Our group was fairly big so we were divided into two groups. Our ghost tour guide was dressed in a long black cape with an electric lantern. Can’t remember her name for the life of me, but said she had been there for 8 years, so we knew we were going to hear all the juicy details, more than the other tour. We walked around to churches, the court house, Bed and Breakfasts, and through one alley with a cobblestone pathway.

One B&B on our tour
Our lovely tour guide in a cobblestone alley (in her admirable cape and lantern lol)

I think my favourite story had to be back in the 1800’s when Queen’s University medical students had to get their own cadavers to do medical tests on. Apparently, it was getting harder and harder and more expensive to get cadavers the proper way so the students resorted to unethical and illegal ways; digging up bodies, killing people, etc. So one Kingston resident was driving his horse and cart home and stopped at a pub for the night. As he was tying his horse to a post, three men on a cart pulled in beside him and only two men got off and went into the pub. The man went to check on the lone man, who was left outside, because it was an extremely cold night. He found that this was a cadaver dressed up to allude the police. So this man was sick and tired of the students getting bodies illegally, so this man took the body and put him in his cart for safe keeping, and put on the cadavers clothes; wool coat and top hat.

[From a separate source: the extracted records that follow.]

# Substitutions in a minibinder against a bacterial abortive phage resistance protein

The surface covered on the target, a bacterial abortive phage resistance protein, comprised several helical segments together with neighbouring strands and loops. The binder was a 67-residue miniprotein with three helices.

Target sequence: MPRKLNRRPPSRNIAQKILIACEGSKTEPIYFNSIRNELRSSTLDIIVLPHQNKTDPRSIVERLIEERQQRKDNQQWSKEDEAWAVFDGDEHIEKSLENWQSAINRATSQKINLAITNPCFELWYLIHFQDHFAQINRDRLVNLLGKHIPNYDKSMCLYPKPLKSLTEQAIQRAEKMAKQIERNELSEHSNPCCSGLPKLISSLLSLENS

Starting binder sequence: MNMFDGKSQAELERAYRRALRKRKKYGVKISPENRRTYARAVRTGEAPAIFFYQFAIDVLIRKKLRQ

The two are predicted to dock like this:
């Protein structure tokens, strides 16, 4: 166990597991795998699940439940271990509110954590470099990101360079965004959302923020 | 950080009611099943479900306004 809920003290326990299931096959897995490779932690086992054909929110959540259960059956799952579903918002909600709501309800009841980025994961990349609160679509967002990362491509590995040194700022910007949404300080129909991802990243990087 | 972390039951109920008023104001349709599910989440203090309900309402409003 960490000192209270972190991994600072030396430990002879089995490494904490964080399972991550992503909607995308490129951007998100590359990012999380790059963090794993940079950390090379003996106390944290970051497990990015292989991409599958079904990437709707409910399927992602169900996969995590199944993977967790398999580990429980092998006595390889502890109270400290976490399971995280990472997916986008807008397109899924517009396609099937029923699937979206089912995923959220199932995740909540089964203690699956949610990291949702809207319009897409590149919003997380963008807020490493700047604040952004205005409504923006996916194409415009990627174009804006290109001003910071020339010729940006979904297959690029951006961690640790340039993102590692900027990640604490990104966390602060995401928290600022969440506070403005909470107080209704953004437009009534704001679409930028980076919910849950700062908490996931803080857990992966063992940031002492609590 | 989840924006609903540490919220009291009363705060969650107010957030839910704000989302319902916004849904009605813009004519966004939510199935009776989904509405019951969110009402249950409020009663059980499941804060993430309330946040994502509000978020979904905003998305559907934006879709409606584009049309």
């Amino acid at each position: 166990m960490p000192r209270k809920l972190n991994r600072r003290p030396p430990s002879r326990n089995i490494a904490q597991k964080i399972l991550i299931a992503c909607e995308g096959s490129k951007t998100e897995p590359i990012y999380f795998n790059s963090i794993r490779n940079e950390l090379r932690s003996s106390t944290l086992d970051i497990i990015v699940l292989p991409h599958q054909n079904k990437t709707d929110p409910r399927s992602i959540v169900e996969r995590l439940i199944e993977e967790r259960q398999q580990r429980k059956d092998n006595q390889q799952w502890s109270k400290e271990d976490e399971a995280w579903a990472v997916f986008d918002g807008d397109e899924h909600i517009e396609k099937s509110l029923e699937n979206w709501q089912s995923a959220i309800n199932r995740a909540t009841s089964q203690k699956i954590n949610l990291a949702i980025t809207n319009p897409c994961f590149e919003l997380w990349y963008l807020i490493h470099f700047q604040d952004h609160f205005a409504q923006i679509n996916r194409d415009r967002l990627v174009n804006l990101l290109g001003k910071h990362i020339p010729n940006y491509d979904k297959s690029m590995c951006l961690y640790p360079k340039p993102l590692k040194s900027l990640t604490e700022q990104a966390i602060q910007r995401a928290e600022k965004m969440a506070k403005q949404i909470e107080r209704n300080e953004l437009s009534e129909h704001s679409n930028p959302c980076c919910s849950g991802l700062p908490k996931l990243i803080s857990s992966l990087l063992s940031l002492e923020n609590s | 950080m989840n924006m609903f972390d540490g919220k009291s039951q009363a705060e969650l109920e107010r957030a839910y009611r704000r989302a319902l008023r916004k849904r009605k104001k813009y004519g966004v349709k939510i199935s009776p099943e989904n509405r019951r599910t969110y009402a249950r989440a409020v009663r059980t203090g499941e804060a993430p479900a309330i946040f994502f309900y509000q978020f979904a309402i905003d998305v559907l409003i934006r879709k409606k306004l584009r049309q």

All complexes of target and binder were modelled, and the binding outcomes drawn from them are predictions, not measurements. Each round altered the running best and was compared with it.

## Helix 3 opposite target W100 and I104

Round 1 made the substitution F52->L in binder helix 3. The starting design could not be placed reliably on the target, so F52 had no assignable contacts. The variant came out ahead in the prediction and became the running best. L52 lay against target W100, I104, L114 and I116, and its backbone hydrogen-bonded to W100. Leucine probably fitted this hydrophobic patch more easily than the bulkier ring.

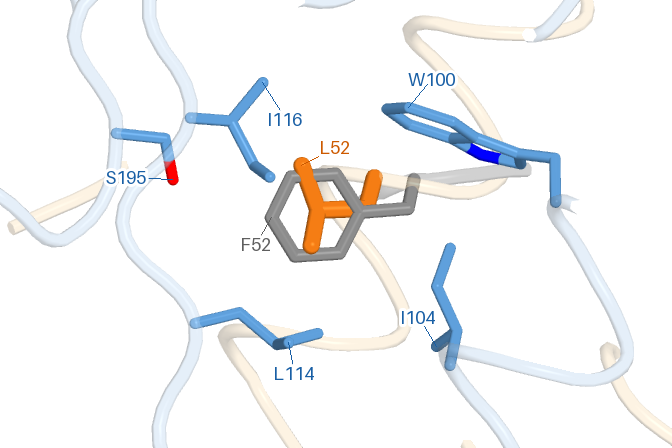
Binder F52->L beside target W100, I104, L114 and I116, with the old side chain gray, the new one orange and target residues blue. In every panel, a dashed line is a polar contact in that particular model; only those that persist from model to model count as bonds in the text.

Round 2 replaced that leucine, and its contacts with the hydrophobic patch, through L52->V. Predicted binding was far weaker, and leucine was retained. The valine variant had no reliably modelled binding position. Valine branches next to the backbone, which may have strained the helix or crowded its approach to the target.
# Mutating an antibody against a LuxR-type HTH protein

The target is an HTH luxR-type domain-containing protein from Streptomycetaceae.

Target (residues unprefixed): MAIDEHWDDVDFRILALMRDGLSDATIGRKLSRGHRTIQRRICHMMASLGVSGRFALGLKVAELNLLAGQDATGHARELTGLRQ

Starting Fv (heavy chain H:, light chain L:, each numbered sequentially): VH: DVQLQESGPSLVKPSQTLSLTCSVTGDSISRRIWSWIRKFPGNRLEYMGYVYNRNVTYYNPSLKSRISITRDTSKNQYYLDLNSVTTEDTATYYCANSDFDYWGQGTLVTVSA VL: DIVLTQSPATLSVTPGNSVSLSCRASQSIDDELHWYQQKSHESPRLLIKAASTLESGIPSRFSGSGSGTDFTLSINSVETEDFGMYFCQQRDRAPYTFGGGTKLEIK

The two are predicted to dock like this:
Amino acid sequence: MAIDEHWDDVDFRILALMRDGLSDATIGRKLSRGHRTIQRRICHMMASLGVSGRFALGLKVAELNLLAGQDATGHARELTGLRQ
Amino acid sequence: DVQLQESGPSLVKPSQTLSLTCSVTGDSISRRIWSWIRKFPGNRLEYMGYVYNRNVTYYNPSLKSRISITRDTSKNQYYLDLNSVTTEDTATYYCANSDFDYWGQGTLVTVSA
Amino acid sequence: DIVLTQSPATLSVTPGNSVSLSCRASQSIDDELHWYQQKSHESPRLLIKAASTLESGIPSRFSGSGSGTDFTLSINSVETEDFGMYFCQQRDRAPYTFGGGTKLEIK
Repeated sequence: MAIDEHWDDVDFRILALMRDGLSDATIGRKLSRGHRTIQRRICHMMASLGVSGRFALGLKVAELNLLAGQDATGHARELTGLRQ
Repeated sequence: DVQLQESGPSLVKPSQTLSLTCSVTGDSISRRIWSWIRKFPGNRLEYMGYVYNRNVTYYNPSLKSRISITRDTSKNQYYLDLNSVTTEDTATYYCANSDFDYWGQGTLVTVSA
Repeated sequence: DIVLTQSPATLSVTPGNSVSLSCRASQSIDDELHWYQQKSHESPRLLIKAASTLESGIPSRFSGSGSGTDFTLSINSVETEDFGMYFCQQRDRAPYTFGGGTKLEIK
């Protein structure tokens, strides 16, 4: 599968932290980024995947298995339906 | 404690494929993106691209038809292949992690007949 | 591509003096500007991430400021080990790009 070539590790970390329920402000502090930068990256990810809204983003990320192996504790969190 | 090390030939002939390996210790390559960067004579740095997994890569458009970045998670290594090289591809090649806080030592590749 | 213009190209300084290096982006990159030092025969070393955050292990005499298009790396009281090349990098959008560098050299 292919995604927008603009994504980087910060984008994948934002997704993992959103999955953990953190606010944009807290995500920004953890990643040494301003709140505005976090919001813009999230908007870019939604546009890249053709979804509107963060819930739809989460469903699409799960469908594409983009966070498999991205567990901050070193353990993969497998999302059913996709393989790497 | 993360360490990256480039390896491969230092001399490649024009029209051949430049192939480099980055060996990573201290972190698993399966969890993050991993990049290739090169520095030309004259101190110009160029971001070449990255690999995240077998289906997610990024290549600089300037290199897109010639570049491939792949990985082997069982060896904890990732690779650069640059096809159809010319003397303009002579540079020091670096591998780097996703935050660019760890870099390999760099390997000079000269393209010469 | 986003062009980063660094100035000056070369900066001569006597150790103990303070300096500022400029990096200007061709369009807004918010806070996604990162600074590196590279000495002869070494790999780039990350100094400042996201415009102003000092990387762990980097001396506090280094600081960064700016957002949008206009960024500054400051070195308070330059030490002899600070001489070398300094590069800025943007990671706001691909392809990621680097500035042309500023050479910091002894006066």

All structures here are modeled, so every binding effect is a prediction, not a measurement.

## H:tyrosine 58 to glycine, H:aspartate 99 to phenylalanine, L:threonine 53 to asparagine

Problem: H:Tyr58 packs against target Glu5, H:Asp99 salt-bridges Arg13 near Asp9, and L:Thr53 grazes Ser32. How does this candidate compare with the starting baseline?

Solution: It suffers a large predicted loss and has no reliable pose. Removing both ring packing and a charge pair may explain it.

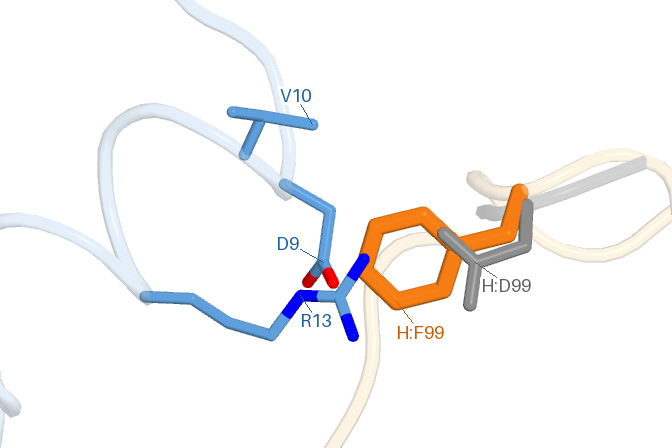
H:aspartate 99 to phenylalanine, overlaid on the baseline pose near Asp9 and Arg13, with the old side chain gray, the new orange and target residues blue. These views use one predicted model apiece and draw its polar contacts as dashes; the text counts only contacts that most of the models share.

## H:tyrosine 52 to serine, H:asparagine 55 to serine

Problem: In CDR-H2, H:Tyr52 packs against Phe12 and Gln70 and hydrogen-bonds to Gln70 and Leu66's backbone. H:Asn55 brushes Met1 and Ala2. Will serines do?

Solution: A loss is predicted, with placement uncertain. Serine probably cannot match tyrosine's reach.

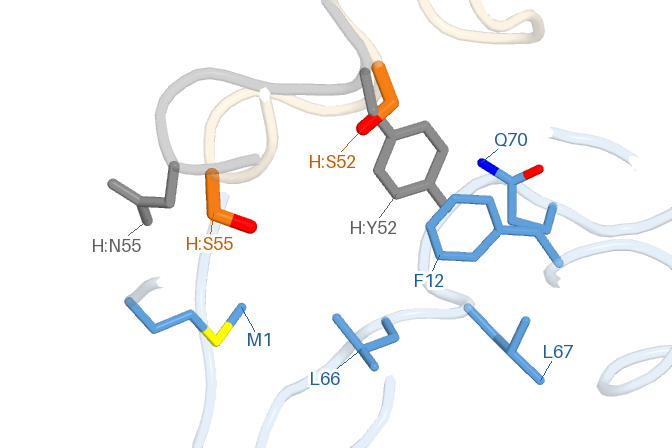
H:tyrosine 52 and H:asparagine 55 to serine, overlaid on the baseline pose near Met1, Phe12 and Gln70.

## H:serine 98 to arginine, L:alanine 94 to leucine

He sat where the body had just been where the two men had left him and waited for them to come out. So the men, coming from a pub and being wasted, were still drinking as they were coming out, holding a bottle of rum. They got up onto the seats and one man took a swig from the bottle and passed to it the other man. The second man thought it would be funny and offered it to the cadaver, or what the thought was the cadaver, and the “living” cadaver thanked the men and grabbed the bottle and took a huge drink, much to the shock of the two men, who ran off without their cadaver.

We mainly walked through old residential parts and stopping along the way at bed and breakfasts, but once we got closer to downtown, we had to walk past bars and pubs. The sidewalks were crowded so we lost the guide in front of us for a few seconds, so she was walking alone for a bit. This one drunk girl put her hand on our guides shoulder and slurred “OMG I love your cape” being felicitous. I guess our tour guide has had this happen before and knew what to do and just genuinely said “thank you”. The drunk scoffed and turned to her friend and said “OMG did you see that!” Pretty sure the drunk girl didn’t realize this isn’t her first choice of clothing for a Friday night and that she was hosting a ghost tour, but you’re not in your right mind when you’ve had your weight in alcohol. What I love about ghost tours is not just the stories you hear from the guides, but the fact you get to go off the beaten path of regular tourists and the streets and houses you normally wouldn’t see.